§ Stored items from a collection
......
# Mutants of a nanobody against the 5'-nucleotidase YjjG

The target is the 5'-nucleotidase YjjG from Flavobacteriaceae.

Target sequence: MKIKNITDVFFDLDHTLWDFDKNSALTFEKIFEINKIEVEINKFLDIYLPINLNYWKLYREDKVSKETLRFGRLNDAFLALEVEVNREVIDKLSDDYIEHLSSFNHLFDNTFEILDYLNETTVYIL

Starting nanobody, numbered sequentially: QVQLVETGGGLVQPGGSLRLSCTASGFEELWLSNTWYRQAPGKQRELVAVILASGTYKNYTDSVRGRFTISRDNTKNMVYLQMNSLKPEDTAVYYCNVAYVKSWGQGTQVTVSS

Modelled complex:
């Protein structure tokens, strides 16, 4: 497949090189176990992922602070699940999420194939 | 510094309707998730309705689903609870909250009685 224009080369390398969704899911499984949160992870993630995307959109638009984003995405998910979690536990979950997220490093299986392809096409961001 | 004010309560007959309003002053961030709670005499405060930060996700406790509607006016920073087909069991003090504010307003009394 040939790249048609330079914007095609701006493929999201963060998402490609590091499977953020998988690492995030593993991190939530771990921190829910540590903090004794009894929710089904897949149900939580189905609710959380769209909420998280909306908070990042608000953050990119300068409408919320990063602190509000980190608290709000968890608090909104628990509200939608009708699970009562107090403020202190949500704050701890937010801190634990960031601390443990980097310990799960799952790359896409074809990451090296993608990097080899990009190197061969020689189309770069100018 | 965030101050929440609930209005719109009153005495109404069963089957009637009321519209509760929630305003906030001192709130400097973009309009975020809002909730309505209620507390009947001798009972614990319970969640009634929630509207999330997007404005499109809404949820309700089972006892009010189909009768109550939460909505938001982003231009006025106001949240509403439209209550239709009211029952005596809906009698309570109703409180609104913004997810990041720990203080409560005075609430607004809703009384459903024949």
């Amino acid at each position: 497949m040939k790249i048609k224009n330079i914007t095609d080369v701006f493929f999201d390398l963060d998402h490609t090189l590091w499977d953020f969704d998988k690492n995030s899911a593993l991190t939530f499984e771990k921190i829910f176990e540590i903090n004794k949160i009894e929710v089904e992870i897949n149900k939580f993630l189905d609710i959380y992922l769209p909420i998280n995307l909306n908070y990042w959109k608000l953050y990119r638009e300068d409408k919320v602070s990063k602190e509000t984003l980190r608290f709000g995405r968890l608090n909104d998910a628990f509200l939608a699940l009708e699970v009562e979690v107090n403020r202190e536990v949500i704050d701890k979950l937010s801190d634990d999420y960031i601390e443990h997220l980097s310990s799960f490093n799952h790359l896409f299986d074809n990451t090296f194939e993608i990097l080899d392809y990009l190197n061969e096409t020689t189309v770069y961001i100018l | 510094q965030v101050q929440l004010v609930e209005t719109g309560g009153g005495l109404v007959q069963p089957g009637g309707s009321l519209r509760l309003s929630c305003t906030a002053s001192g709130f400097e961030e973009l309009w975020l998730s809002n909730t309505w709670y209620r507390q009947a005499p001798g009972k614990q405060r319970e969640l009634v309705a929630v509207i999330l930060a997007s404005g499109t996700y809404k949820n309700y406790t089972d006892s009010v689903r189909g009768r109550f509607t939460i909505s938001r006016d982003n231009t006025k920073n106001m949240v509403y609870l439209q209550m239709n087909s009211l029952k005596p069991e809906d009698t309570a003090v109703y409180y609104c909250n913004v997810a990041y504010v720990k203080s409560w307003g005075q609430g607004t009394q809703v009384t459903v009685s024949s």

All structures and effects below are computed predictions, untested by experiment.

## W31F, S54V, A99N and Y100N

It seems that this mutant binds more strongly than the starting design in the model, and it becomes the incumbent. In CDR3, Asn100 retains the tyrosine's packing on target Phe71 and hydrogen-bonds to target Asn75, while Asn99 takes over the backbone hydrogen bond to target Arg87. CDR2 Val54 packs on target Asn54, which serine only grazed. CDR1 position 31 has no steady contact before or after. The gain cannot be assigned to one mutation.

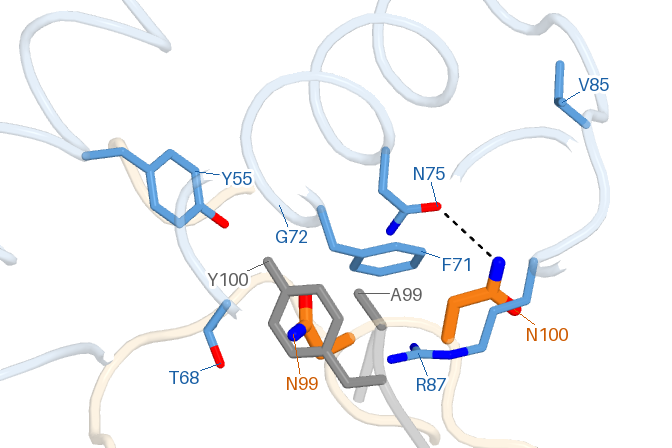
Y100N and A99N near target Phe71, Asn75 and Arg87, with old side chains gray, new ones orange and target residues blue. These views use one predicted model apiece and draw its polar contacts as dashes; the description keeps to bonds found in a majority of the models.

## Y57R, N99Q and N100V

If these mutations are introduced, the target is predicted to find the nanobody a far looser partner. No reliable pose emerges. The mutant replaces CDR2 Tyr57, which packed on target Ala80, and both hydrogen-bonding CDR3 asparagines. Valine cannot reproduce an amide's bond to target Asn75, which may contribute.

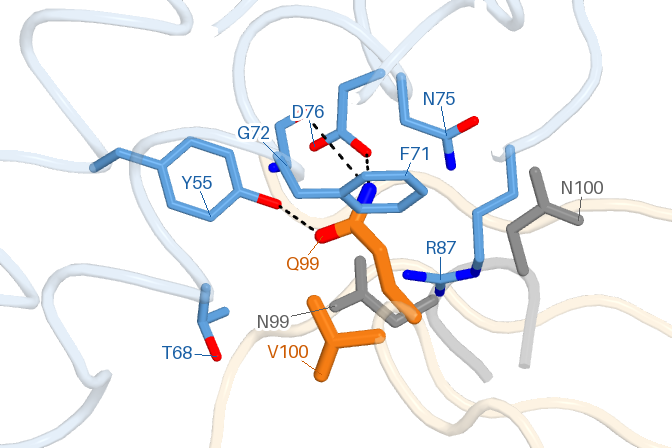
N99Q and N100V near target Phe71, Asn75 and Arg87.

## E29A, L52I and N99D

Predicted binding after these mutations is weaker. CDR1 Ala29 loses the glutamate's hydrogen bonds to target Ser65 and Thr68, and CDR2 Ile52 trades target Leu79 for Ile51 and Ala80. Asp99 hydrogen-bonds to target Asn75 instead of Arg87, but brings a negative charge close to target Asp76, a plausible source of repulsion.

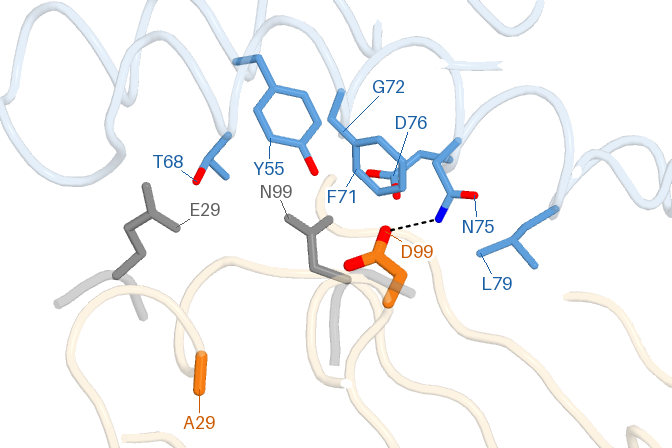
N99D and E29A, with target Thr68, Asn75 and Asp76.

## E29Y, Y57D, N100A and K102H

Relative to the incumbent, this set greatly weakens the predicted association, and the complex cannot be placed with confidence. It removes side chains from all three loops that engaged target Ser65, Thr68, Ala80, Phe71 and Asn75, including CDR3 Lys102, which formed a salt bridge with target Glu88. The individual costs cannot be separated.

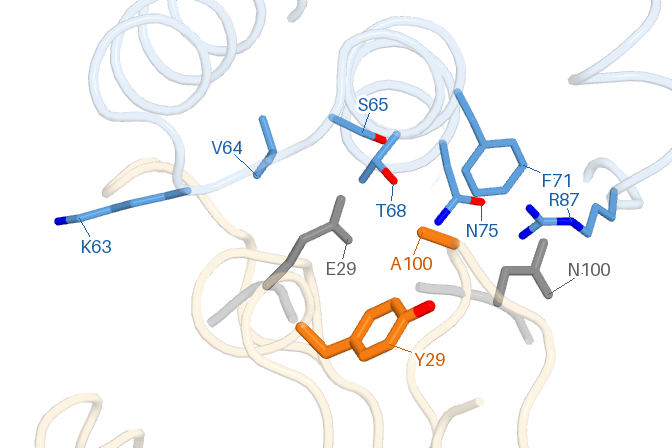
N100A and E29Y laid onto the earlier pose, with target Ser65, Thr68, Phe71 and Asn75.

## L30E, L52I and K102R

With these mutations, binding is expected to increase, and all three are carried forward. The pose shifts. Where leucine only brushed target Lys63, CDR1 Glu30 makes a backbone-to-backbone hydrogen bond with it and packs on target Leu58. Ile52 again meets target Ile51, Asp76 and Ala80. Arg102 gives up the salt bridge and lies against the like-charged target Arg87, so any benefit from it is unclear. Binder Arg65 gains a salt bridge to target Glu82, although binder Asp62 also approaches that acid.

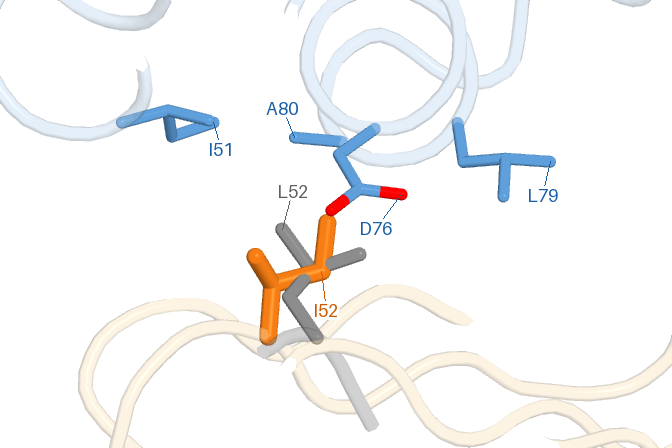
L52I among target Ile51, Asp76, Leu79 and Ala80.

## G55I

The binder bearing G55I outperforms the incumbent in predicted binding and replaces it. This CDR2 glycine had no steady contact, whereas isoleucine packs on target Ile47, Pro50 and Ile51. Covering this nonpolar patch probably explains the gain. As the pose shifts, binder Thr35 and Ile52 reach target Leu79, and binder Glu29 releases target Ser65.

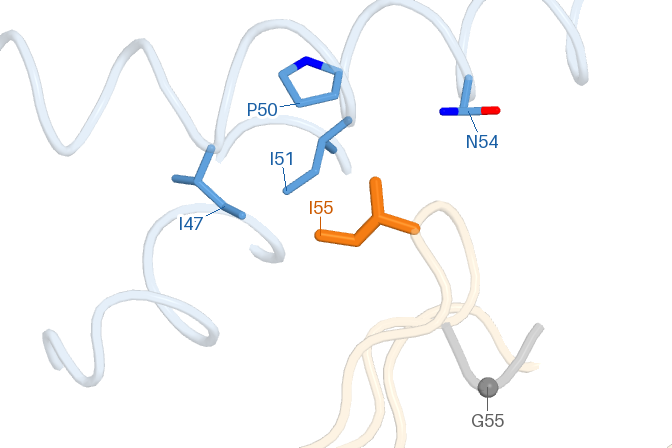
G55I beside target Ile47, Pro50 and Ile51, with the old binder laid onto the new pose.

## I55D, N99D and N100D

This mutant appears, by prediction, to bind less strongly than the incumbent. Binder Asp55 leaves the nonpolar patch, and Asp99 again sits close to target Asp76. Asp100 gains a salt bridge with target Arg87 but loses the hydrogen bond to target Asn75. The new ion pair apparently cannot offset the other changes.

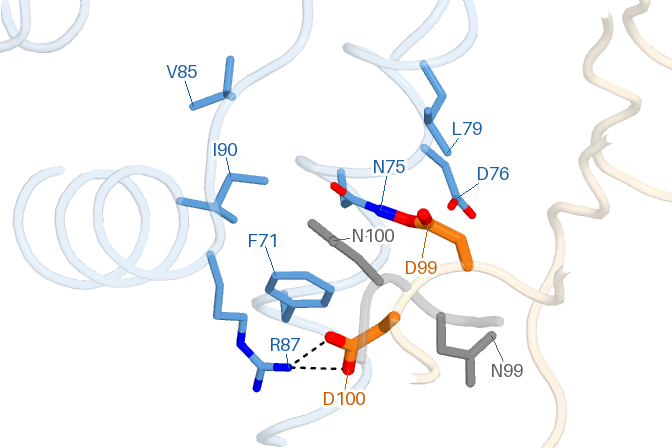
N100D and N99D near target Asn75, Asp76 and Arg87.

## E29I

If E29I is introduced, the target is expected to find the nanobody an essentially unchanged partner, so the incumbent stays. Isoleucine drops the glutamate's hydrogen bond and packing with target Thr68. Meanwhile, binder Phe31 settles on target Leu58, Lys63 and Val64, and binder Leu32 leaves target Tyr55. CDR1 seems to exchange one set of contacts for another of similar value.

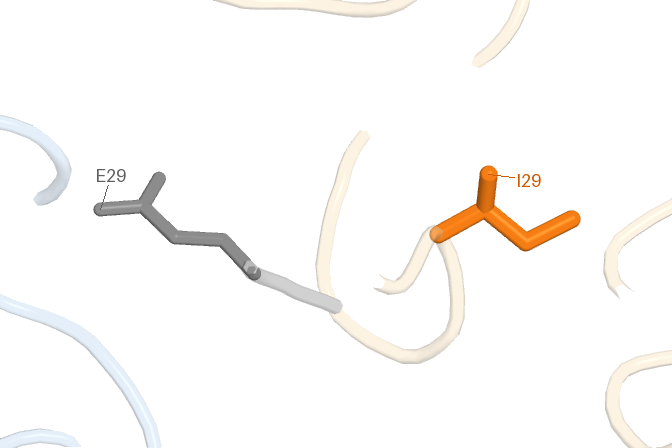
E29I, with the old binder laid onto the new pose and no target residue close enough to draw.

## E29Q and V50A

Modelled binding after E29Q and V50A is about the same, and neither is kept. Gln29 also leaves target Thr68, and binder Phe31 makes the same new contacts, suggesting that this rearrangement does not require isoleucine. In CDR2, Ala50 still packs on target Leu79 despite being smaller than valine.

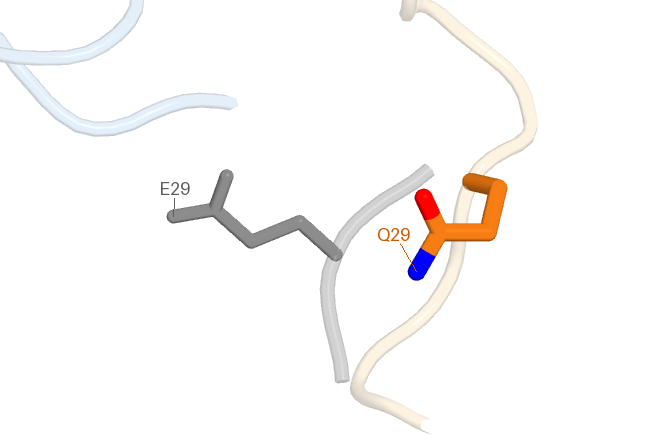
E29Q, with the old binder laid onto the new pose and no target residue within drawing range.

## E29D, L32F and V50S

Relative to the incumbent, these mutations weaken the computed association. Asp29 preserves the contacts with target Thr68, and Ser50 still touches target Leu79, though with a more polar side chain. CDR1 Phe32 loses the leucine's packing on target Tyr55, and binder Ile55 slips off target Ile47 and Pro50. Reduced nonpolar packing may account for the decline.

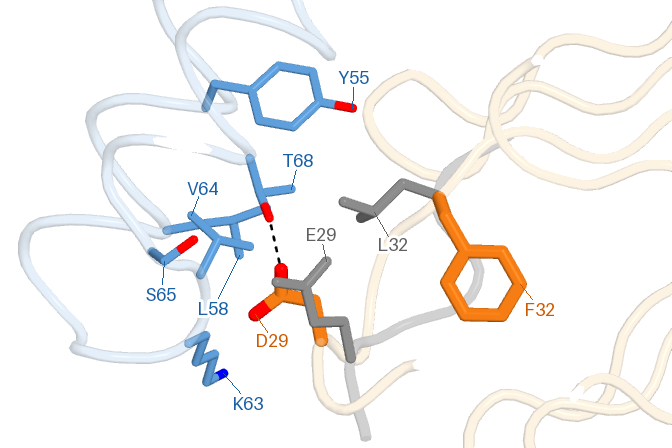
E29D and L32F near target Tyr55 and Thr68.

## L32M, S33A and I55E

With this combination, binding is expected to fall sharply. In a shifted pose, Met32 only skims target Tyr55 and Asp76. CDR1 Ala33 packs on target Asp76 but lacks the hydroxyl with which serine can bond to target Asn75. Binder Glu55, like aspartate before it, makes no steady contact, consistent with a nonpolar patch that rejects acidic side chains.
......
§ ABOUT THIS TASK
Among the records, find all lines that include the string "nucleotidase" and return them.

§ RESULT OF THE EXERCISE
# Mutants of a nanobody against the 5'-nucleotidase YjjG
The target is the 5'-nucleotidase YjjG from Flavobacteriaceae.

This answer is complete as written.